Tesla’s Gigafactory is a major strategic advantage for Tesla. No other automaker has this kind of battery manufacturing capability and only Volkswagen and GM has plans for anything close to Tesla’s Gigafactory.

Why is this important? Well, even if the legacy automakers decided to completely stop investing in legacy internal combustion engine vehicles and were capable of building a great electric vehicle, they simply wouldn’t be able to secure enough batteries to actually produce in volume.

Mercedes-Benz for example recently had to cut production of their “Tesla Killer” EQC electric vehicle in half because they couldn’t secure enough of a battery supply. Audi has not only cut their production targets, but they’ve also had to suspend production at their Audi e-tron factory due to battery supply shortages.

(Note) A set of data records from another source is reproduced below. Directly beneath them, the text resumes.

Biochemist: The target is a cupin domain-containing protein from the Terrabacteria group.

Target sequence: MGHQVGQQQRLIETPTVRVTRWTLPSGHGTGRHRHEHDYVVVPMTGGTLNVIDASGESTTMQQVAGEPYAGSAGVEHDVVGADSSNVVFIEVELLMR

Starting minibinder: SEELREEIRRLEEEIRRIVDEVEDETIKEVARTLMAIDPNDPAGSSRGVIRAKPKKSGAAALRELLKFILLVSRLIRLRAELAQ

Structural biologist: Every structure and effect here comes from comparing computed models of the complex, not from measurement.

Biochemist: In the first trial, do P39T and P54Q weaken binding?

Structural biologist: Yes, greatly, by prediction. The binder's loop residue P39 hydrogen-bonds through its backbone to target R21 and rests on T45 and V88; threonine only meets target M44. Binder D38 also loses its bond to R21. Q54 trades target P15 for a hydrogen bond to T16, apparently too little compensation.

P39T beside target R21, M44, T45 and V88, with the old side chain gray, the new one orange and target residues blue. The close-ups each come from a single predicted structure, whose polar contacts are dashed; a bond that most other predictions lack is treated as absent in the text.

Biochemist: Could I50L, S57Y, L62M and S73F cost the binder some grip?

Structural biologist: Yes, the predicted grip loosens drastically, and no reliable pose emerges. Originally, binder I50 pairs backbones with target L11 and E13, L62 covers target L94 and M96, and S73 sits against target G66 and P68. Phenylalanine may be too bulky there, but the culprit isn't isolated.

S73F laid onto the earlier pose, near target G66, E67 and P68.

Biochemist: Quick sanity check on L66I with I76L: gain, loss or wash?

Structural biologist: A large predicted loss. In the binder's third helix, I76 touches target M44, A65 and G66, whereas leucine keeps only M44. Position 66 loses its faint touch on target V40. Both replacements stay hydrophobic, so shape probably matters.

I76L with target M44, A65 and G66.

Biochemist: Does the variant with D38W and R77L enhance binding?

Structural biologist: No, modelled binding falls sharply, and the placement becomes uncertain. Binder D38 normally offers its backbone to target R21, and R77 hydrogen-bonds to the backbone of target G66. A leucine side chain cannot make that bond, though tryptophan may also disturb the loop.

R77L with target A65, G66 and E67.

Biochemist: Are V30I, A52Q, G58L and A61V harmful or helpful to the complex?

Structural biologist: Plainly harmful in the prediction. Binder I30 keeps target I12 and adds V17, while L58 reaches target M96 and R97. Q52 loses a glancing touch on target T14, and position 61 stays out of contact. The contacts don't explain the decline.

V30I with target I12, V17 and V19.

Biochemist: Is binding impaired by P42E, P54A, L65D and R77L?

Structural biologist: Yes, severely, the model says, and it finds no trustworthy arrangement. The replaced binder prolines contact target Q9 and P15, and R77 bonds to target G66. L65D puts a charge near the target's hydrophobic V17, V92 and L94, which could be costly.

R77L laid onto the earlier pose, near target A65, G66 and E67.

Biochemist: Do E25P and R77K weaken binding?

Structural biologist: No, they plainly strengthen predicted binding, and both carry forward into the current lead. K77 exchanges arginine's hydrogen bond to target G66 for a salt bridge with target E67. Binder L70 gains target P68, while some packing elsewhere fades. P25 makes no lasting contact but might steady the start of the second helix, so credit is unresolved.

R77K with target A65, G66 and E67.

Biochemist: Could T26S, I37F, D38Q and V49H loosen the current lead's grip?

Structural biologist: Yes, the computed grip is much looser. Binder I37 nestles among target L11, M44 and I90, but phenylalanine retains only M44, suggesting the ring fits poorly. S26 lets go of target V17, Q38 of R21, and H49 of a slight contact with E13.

It’s more than likely other automakers would face the same issues going forward unless they all figure out a way to build out these supply chains and secure enough battery supply.

The Tesla Gigafactory also gives Tesla massive scale in production of batteries, thus lowering the cost of production. A recent report by Cairn Energy Research Advisors estimates that Tesla’s cylindrical batteries are 25%-60% cheaper than pouch or prismatic batteries used by its competitors. Research by Ark Invest suggests that this competitive edge will continue due to Wright’s Law – a theory first introduced by Theodore Wright which estimates that cost will decrease by a consistent amount for every doubling of production. For example, Theodore Wright noticed that when producing airplanes in the 1920’s, the cost to produce the 2,000th plane was 15% less than that to produce the 1,000th plane, and the cost to produce the 4,000th plane was 15% less than that to produce the 2,000th.

No Dealer Network

Tesla is not only able to better control customer experience, but is also able to realize better profits compared to traditional automakers as they do not have a dealer network to sell their cars.

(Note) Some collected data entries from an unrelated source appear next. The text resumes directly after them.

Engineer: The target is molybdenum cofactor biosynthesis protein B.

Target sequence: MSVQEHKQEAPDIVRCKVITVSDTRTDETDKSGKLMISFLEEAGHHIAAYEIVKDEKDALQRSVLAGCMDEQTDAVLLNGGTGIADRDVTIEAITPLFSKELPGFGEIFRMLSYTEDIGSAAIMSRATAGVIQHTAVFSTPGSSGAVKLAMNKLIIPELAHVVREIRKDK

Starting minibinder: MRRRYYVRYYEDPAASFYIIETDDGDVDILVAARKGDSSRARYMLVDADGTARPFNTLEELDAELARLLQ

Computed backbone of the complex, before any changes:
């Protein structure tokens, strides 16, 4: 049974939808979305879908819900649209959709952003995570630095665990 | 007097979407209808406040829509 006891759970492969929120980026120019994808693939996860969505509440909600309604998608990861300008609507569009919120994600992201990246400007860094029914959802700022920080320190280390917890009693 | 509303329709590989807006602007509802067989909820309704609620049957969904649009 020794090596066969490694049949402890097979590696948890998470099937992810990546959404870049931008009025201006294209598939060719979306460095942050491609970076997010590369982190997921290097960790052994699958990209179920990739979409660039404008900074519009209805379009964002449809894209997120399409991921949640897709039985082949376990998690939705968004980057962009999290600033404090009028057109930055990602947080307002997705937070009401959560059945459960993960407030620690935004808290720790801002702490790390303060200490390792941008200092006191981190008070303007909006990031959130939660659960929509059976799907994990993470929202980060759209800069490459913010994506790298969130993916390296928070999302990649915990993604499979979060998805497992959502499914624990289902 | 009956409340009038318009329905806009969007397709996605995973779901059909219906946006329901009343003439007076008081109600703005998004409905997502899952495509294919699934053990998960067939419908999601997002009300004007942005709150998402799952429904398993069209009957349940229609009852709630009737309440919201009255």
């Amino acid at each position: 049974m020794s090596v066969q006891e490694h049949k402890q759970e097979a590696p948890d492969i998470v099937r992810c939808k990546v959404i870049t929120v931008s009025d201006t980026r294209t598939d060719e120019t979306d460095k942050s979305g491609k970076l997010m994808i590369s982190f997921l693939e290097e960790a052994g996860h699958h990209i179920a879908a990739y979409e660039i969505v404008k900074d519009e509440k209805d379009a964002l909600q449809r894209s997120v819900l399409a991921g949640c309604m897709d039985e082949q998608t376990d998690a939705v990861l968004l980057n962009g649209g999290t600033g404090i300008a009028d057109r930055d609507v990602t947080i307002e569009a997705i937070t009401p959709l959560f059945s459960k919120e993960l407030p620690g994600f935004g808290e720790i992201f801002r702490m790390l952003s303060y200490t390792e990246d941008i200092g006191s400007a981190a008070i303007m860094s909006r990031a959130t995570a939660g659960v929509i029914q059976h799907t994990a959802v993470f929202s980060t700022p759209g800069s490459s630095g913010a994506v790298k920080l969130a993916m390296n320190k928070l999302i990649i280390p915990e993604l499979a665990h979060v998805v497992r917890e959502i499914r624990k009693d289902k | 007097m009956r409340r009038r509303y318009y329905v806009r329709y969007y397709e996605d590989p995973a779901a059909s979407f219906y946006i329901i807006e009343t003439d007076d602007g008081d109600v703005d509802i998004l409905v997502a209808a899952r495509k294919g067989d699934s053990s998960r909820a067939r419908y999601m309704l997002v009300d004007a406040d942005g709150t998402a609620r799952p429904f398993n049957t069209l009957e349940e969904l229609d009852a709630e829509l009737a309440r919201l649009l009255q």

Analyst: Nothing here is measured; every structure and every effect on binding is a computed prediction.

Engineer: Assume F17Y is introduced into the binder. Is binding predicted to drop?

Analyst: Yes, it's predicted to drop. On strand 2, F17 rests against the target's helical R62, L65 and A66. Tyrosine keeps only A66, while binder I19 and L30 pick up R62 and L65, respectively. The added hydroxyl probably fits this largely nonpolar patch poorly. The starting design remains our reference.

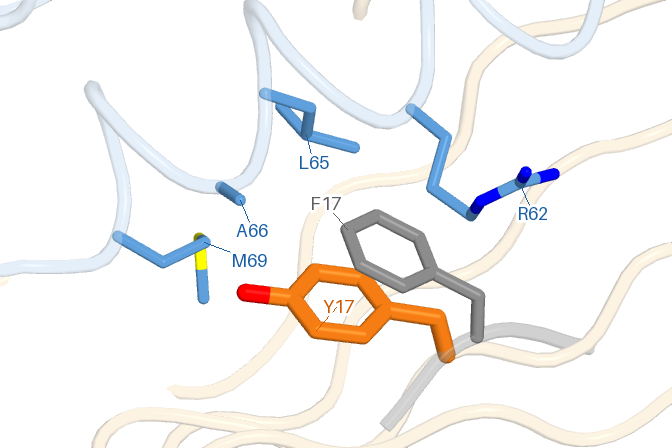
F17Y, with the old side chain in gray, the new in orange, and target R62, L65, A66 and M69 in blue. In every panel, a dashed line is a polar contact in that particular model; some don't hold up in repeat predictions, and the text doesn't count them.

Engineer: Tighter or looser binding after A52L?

Unlike every other automaker on the planet, Tesla’s buying experience is far superior as there isn’t a haggling process with a salesperson. Simply order the vehicle online and pick it up when it gets delivered to the store. Those who want to interact with a salesperson can do so also at one of Tesla’s 200+ stores and galleries worldwide.

Dealerships generally average a 10-15% profit margin between sales and service which can either be savings passed onto consumers or additional profits passed onto Tesla. Dealerships make on average 1-2% on new car sales, which account for around 26% of the dealership’s total gross profit. In addition to taking a portion of the profit margin on each new car sold, dealers make a significant portion of their money on post sales vehicle maintenance, as much as 50% of their gross margin. As electric vehicles require little to no maintenance, the monetary incentive for dealerships to sell electric vehicles are incredibly low as they would essentially be giving up years of future services.

No Legacy Supply Chains

Legacy ICE (Internal Combustion Engine) vehicle manufacturers have created some of the most advanced supply chains in the world to supply their factories with enough parts to build millions of ICE vehicles. However, electric vehicles do not have things like combustion engines, transmissions, and various other components. As a result, ICE automakers will need to not only figure out a way to get rid of existing supply chains, but also build new ones with battery makers, electric motor makers, and semiconductor suppliers. Let’s also not forget about human capital working in ICE vehicles who will likely need re-training to develop electric vehicles.

If you need an example of legacy supply chains causing issues for legacy automakers, a recent teardown of the Tesla Model 3 by Nikkei Business Publications says it all. Tesla’s Full Self Driving (FSD) computer is five years ahead of anything the industry expects yet, legacy automakers can’t accelerate development of their own. An engineer working for a major Japanese automaker simply said “We cannot do it.” The reason? Legacy supply chains. Legacy automaker suppliers face bankruptcy and job losses if the automakers decided to vertically integrate.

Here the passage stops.